We are now six months into the failed Auto Bailout Era. Looking at the industry's four biggest companies, it has become clear that Ford is on the rise, General Motors continues to slip badly, Chrysler is fading into minor-player status, and Toyota's ongoing struggles continue. 

In May, after April's sales results came out, two Associated Press writers noted Ford's ascendancy and uniquely hinted at its likely basis:

Detroit’s Big Three is becoming Ford and the other two.

While its rivals stay afloat with billions in government aid, Ford grabbed a bigger slice of the American car market in April .....

..... Most of ..... (Ford's) gains came at the expense of General Motors and Chrysler, which unlike Ford are dependent on federal help.

Other than that, there has been virtually no press recognition of what has to be seen as the most likely reason for the shift: Enough consumers to matter are continuing to shun the unsuccessfully bailed-out.

In an industry where rivals have traditionally fought tooth and nail to pick up a point or two of market share in a full year, the changes in the industry landscape in the six months since Washington began its failed attempts to bail out now-bankrupt GM and just-emerged, absorbed-by-Fiat Chrysler have been stunning, as seen below in this comparison of the industry's Big Four:

VehicleSalesOfBig4June07toJune09

(Source Data: Wall Street Journal monthly Auto Sales Chart for June 2009 and June 2008; USA Today for Dec. 2008 and Dec. 2007; Web-Archived WSJ Auto Sales Chart for June 2007)

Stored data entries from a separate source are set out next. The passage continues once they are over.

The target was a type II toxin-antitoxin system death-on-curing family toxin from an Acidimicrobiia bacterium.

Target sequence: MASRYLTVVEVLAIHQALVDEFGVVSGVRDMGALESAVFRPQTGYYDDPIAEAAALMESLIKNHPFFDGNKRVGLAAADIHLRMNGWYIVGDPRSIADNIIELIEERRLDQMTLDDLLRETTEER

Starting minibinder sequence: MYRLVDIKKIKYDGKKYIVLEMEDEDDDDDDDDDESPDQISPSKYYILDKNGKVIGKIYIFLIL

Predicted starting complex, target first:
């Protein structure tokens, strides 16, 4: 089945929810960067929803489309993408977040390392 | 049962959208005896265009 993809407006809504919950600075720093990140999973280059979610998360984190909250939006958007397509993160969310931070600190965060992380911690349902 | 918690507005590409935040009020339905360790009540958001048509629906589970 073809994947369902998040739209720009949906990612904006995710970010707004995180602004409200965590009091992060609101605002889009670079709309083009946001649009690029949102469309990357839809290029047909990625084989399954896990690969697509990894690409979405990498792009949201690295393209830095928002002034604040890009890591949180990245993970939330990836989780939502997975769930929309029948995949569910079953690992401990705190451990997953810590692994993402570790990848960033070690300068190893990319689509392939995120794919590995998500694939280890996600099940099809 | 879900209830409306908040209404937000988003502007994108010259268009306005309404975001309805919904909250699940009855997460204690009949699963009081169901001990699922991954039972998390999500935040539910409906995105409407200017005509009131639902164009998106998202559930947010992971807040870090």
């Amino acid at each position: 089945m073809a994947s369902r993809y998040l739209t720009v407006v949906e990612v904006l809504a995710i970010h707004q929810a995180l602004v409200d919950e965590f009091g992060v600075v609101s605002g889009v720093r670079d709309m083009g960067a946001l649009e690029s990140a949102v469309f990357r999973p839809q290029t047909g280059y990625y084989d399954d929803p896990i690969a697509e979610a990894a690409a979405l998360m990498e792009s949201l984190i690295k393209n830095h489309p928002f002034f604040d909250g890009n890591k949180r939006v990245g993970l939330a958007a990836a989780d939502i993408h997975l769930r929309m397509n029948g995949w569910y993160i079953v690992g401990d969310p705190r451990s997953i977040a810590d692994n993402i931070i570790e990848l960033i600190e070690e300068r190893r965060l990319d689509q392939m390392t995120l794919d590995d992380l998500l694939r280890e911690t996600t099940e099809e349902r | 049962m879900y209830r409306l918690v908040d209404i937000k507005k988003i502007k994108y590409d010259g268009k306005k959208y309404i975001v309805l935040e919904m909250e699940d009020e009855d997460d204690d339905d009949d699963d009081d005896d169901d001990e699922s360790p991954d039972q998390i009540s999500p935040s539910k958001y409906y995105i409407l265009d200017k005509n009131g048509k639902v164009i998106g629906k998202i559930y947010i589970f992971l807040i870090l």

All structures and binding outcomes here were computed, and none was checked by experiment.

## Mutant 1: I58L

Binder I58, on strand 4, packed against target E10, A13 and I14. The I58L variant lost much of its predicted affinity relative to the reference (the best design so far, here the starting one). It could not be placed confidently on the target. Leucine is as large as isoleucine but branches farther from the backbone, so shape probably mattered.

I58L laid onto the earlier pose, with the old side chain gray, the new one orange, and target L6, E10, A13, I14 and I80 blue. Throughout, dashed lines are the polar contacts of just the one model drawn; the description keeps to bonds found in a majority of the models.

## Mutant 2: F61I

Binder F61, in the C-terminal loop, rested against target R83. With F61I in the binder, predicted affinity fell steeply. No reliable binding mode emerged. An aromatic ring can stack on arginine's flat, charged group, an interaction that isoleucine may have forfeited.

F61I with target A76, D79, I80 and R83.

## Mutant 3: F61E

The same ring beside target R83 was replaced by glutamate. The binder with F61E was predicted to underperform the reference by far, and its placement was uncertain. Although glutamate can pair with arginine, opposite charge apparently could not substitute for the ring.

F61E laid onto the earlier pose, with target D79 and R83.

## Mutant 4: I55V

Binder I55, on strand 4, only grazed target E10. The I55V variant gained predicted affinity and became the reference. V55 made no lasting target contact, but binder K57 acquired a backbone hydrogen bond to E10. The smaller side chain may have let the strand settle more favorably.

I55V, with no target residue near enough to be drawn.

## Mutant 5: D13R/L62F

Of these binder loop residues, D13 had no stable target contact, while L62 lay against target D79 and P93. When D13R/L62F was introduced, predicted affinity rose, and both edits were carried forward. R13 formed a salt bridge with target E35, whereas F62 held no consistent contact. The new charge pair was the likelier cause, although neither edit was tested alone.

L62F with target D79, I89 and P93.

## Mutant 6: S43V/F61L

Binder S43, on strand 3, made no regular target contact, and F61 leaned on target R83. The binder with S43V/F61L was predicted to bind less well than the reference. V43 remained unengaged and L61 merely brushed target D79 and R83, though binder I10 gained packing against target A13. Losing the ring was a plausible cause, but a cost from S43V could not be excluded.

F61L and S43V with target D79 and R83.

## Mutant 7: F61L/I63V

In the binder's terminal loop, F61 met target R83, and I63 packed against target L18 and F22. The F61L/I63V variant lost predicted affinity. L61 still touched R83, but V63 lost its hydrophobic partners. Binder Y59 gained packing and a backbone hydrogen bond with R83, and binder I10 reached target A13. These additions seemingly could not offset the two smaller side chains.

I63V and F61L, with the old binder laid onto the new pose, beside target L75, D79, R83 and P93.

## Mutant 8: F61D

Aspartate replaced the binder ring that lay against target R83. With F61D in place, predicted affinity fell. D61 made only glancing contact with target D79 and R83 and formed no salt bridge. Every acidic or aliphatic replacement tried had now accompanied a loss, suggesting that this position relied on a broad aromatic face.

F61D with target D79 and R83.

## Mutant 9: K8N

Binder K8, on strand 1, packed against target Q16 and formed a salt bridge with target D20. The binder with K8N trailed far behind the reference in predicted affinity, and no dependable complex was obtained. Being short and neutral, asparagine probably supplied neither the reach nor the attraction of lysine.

Here's what the graphic and the accompanying numbers show:

  • GM, for all its considerable cost problems and in spite of steep sales declines, actually improved its market position relative to its three largest competitors from June 2007 through December 2008. That improvement ended and went sharply into reverse when the government began its failed bailout effort, putting the company back to where it was two years ago and trending in the wrong direction.
  • During most of 2006, all of 2007, and early 2008, Ford's share of Big 4 unit sales suffered. The company was in the midst of pretending to ignore what I have called "the biggest boycott never reported" by a pro-family group. That boycott began in March 2006, and ended in March 2008. After that and until the end of 2008, Ford's situation relative to the other three companies improved a bit. But in the six months since failed bailout money has freely flowed to GM and Chrysler, Ford has cut GM's Big 4 market share lead from almost 14 points to a mere 5.
  • Chrysler, which was sold to a private equity group in March 2007, and suffered terribly at the hands of Bob Nardelli, whose stated mission was to cut costs and dress the company up for sale. With the help of high gas prices in early 2008, he only succeeded in making the company look unappealing. In the last half of 2008, the hemorrhaging of the company's market share at least slowed down. But the decay accelerated again once government's bailout money began to flow. Chrysler is less than 40% of the company it was just two years ago.
  • Toyota began having problems of its own in mid-2008 -- its market share loss during the second half of the year appears to have been GM's gain -- until the bailout money began to flow. Toyota still has significant challenges. But while it has seen Ford reclaim second place among U.S. sellers, it has gained overall Big 4 market share thanks to GM's and Chrysler's steep declines.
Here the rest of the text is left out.